Think about QList as you would think of a STL container like std::vector or std::list ... again, the underlying data-structure for QList is not the same as these STL containers, but the point is that you can allocate the data-structure on the stack like you would any other class, and it contains all the private data-members and information necessary to manage the memory on the heap. Allocating the QList on the heap through a call to new doesn't gain you anything in that regard ... there are already pointers, etc. inside the data-structure allocating and managing the memory of the contained objects for you.

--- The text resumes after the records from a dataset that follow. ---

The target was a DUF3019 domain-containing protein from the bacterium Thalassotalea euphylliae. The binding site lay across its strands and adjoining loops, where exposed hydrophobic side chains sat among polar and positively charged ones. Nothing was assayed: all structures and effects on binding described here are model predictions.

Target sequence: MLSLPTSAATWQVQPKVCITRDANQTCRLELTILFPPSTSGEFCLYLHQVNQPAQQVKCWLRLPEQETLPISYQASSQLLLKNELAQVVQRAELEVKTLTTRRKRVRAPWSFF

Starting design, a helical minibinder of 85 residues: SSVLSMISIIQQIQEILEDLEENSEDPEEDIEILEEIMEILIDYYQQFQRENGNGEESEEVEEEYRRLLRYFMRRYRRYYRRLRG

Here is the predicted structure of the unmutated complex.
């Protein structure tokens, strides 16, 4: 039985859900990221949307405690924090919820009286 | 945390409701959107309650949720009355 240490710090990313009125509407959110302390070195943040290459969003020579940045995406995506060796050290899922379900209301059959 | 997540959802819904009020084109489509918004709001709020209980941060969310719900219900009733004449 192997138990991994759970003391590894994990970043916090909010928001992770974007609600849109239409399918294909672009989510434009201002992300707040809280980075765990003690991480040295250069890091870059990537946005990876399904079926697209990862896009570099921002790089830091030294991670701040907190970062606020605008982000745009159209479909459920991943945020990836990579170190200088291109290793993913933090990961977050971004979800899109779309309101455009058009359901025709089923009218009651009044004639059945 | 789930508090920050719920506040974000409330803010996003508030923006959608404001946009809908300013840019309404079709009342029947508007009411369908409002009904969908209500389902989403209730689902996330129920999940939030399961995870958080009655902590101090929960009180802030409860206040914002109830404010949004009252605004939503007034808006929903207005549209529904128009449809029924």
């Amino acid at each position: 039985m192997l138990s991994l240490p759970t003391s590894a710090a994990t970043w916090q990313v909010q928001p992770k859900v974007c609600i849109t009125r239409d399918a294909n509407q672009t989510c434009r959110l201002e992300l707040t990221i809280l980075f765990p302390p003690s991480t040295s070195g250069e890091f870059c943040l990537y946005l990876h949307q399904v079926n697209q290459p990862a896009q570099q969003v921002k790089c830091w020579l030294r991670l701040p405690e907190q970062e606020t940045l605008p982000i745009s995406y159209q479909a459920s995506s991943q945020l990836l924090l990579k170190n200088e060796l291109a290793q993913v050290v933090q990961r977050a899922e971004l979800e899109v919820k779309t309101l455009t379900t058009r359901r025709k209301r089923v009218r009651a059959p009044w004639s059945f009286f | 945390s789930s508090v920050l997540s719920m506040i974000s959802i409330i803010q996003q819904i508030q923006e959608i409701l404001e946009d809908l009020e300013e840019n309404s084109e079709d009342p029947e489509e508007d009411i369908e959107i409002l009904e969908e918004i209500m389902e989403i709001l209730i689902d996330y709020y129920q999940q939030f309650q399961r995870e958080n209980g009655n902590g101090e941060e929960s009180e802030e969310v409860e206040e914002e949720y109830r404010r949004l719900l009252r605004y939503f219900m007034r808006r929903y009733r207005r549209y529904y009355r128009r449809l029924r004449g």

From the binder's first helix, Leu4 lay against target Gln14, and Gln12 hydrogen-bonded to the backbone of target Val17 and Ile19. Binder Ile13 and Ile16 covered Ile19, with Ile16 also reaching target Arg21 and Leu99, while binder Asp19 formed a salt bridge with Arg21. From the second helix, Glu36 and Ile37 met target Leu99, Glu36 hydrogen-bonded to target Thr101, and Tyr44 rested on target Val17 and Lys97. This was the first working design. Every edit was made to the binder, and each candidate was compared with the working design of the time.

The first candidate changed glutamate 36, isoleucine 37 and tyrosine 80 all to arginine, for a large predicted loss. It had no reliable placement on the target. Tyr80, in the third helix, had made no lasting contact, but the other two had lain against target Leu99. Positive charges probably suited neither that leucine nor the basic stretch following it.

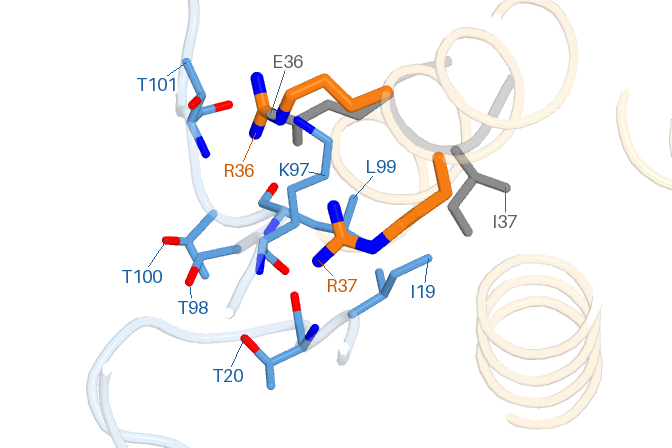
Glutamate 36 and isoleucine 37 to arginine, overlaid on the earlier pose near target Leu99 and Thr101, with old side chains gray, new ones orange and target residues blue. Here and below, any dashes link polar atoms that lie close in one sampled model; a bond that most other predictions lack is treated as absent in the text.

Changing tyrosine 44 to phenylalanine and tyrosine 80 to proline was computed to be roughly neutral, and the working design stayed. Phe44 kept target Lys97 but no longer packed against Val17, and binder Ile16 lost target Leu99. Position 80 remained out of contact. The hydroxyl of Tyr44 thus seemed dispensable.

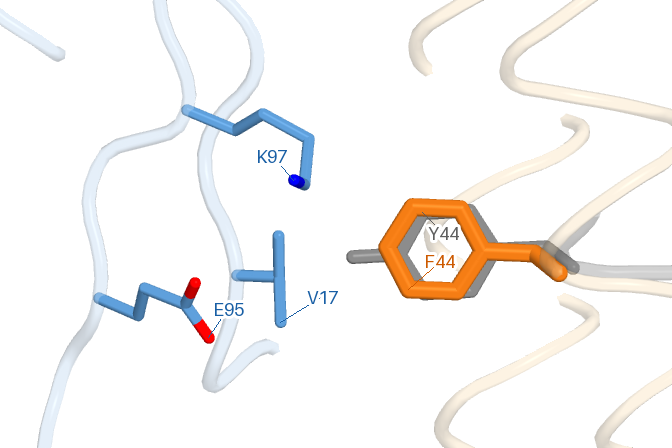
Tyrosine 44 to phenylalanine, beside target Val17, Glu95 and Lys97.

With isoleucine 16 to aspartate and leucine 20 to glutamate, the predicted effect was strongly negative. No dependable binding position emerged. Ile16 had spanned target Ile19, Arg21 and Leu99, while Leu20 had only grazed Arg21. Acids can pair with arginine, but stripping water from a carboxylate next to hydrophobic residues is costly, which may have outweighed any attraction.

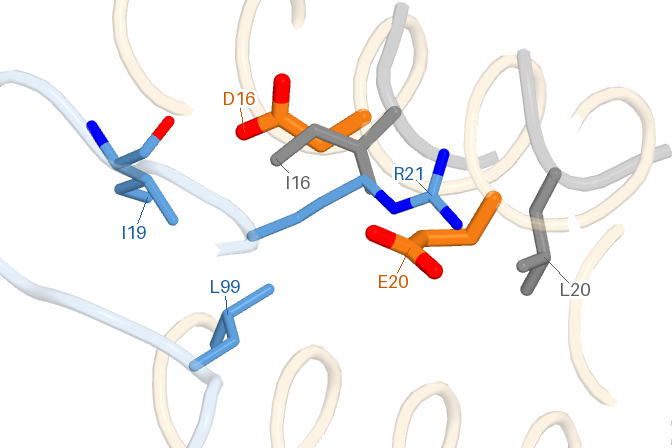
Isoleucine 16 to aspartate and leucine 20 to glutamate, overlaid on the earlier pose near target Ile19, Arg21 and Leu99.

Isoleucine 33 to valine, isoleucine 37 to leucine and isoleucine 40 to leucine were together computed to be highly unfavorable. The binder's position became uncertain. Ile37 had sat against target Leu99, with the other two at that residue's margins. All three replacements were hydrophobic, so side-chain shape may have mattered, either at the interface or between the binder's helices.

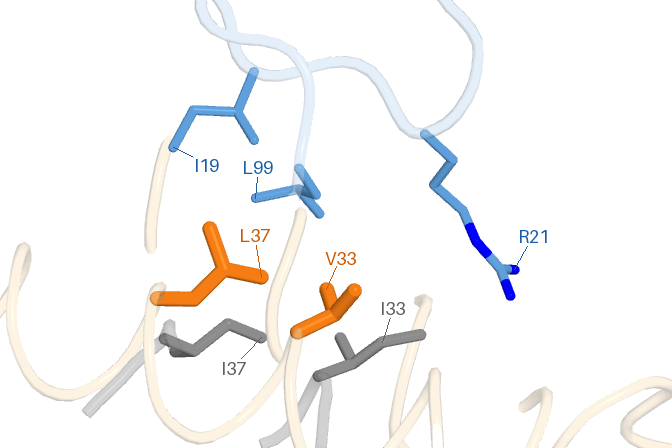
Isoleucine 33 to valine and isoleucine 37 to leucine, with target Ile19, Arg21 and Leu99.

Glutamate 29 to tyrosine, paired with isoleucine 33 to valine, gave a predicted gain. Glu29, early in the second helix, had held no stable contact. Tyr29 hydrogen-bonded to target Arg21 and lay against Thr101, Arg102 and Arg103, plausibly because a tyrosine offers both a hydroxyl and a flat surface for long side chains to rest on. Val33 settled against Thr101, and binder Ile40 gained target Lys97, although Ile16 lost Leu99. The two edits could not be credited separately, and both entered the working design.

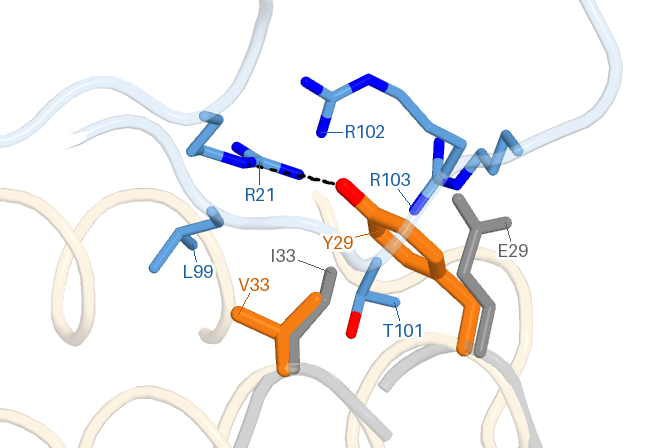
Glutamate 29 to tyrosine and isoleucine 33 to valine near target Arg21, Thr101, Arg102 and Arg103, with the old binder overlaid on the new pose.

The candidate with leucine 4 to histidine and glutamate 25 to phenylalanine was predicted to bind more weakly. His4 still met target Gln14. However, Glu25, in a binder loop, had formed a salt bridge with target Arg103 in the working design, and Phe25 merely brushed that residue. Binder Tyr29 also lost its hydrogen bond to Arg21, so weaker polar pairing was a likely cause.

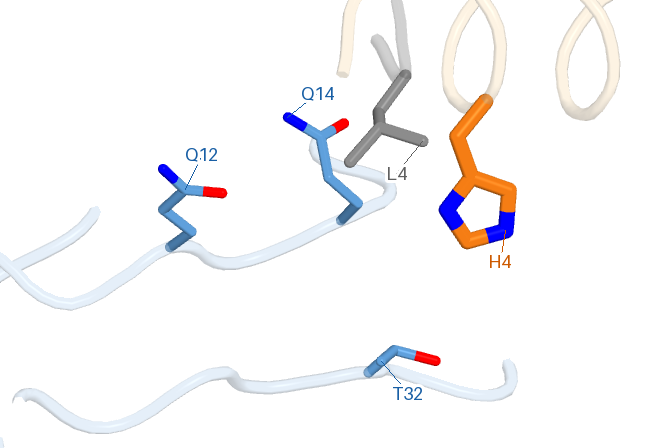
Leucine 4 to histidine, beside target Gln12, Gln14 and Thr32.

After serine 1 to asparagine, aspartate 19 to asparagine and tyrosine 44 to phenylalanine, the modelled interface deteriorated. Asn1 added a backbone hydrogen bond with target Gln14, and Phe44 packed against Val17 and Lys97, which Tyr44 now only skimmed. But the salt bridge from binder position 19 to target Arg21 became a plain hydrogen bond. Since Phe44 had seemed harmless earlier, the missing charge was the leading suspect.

Finally, don't worry about data-fragmentation. The point of a good container class is to properly allocate memory to avoid memory fragmentation issues from allocating and reallocating memory too often. Additionally, allocating memory takes time, so if a container class were to constantly need to call new, that would really hurt it's performance. While allocating memory on every insertion may be a necessity for node-based containers like linked-lists and trees, hash-tables, dynamic-arrays, and other block-type data-structures are much more efficient at utilizing the memory they allocate to minimize these allocation calls.

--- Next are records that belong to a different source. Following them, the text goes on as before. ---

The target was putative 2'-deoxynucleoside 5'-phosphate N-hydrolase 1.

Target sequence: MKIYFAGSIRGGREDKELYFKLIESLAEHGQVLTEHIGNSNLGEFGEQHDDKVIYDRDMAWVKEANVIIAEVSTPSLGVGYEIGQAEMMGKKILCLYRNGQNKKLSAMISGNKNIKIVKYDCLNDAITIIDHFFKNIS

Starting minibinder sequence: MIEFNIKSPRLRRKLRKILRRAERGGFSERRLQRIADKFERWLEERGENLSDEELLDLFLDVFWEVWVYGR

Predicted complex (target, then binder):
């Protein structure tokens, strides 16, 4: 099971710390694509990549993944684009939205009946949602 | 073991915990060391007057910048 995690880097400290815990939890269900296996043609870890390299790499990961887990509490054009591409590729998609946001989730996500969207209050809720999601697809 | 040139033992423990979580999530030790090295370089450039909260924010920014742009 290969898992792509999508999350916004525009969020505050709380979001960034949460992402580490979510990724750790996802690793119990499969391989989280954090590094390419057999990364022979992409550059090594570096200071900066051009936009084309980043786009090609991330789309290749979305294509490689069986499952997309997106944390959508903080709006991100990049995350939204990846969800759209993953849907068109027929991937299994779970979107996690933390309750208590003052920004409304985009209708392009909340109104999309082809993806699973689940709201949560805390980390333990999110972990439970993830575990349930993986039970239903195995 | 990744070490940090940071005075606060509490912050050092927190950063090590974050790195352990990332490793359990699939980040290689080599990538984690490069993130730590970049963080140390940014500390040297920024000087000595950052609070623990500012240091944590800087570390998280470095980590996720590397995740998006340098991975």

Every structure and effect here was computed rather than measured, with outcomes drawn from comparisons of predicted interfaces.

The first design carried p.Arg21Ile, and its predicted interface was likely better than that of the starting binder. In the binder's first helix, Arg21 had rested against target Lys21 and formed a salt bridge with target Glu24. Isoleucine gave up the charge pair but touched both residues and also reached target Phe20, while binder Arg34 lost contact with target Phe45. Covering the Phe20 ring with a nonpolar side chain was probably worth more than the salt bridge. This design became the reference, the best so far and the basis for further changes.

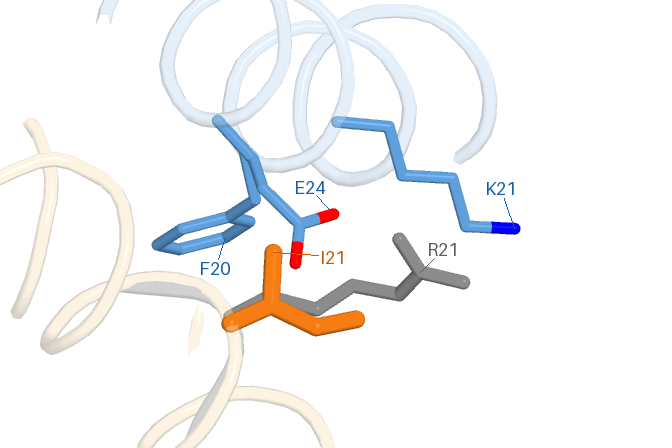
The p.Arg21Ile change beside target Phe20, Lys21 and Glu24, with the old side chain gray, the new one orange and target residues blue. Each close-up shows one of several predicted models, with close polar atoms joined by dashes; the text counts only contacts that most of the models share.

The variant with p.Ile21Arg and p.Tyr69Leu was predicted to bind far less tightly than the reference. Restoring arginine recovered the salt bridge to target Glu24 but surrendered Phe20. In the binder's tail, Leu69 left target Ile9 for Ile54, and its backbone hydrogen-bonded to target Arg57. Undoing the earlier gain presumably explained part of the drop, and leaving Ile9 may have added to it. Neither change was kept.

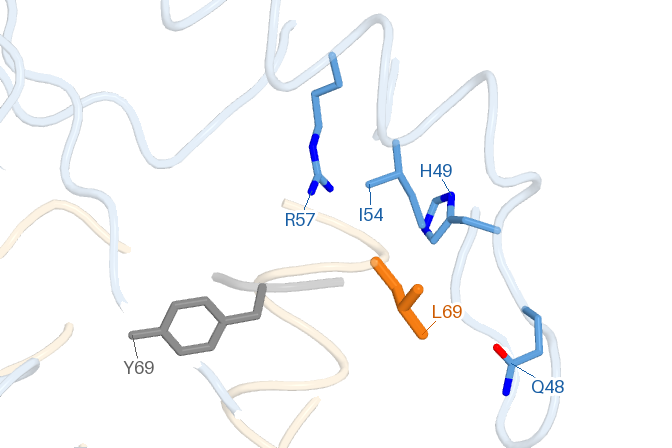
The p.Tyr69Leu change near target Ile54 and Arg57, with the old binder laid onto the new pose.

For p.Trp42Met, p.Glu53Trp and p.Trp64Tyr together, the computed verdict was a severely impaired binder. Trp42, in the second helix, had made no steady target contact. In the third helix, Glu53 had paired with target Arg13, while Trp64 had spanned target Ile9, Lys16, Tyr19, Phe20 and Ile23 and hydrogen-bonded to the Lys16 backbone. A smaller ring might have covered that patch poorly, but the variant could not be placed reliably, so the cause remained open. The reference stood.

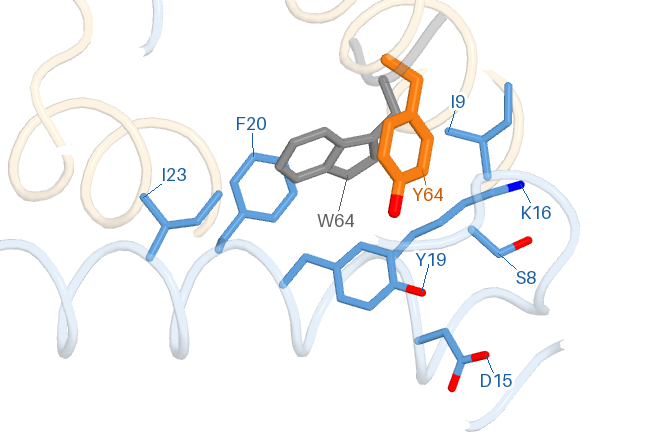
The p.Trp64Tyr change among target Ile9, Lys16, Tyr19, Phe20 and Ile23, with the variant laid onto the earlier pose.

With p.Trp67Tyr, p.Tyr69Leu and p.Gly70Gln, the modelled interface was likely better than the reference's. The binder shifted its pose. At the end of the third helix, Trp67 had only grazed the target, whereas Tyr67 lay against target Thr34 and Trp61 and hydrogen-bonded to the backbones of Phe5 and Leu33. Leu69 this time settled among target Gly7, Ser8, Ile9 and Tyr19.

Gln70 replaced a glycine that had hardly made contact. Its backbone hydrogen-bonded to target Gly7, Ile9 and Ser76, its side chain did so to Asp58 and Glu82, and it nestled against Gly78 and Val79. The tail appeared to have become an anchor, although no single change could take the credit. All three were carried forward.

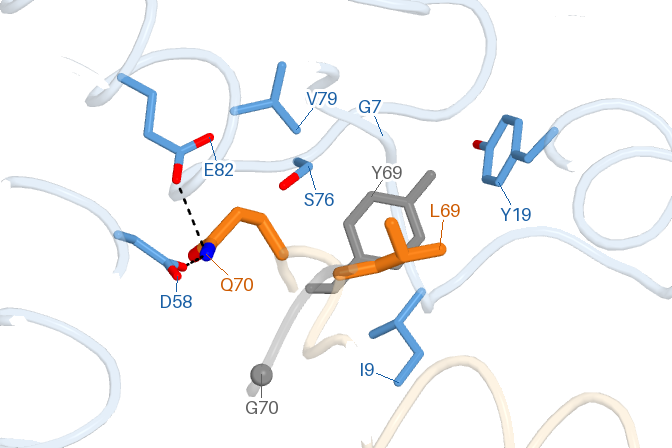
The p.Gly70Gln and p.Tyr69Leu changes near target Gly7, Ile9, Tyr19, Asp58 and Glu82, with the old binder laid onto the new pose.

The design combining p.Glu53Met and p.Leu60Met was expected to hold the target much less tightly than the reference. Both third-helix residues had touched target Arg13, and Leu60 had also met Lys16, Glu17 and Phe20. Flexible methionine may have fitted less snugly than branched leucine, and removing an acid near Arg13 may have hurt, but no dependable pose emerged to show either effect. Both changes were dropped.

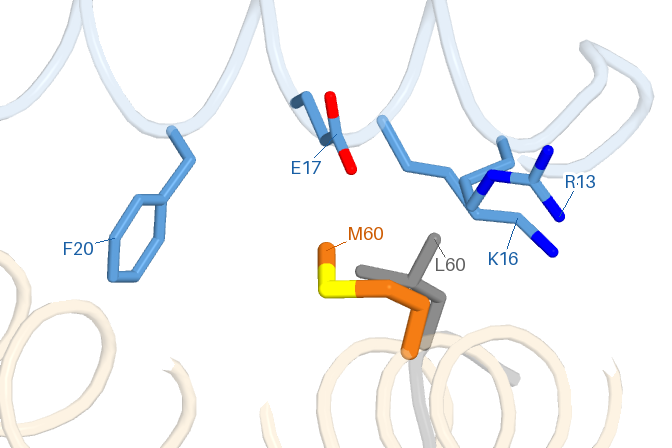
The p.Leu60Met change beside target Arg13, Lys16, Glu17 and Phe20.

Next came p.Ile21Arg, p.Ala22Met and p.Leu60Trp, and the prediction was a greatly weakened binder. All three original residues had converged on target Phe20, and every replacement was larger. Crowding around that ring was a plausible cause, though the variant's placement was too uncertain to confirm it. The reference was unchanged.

Suppose a std::vector is defined in a function (i.e., on stack) and the vector is re-allocated (like by inserting data). Will any part of the vector be in heap? if yes, will it leave any garbage in heap when done executing the function? Thanks.
Will any part of the vector be in heap?
Yes: all of the elements in a std::vector are stored in a heap-allocated array.
Will it leave any garbage in heap when done executing the function?
No. The std::vector container, like all of the Standard Library containers, is responsible for cleaning up any objects that it creates.
Note, however, that if you dynamically allocate objects (e.g., using new) and store them in a container, then you are responsible for destroying those objects. To avoid having to clean things up yourself, you should avoid explicitly dynamically allocating objects wherever possible and use smart pointers everywhere else.
Given an STL vector of pointers, each element has to be deallocated before destroying the vector itself. Is there any technical implication that prevents the STL library for doing it automatically?
Thanks
The reason the STL doesn't do it for you is that it can't know whether or not it's supposed to. You might have a vector of pointers to arrays (in which case it needs to do delete[]), of pointers to regular objects (in which case it would need to do delete), or possibly memory from some custom allocator. Those pointers could also be shared with some other objects, in which case deleting them would cause those other objects to point at garbage data, leading to undefined behavior. Those pointers could also be to stack-allocated memory, in which case no deallocation is necessary.
you can store there pointers that shouldn't be deleted when vector is destructed
use vector of smart pointer (e.g. boost::shared_ptr) to receive automatic deallocation
If a vector contains pointers, it does not mean that the pointers point to dynamic memory. And if they do, should delete or delete[] be applied to each pointer? And what if the pointers points to objects created using placement new? All these question should be answered by the programmer, not by the library.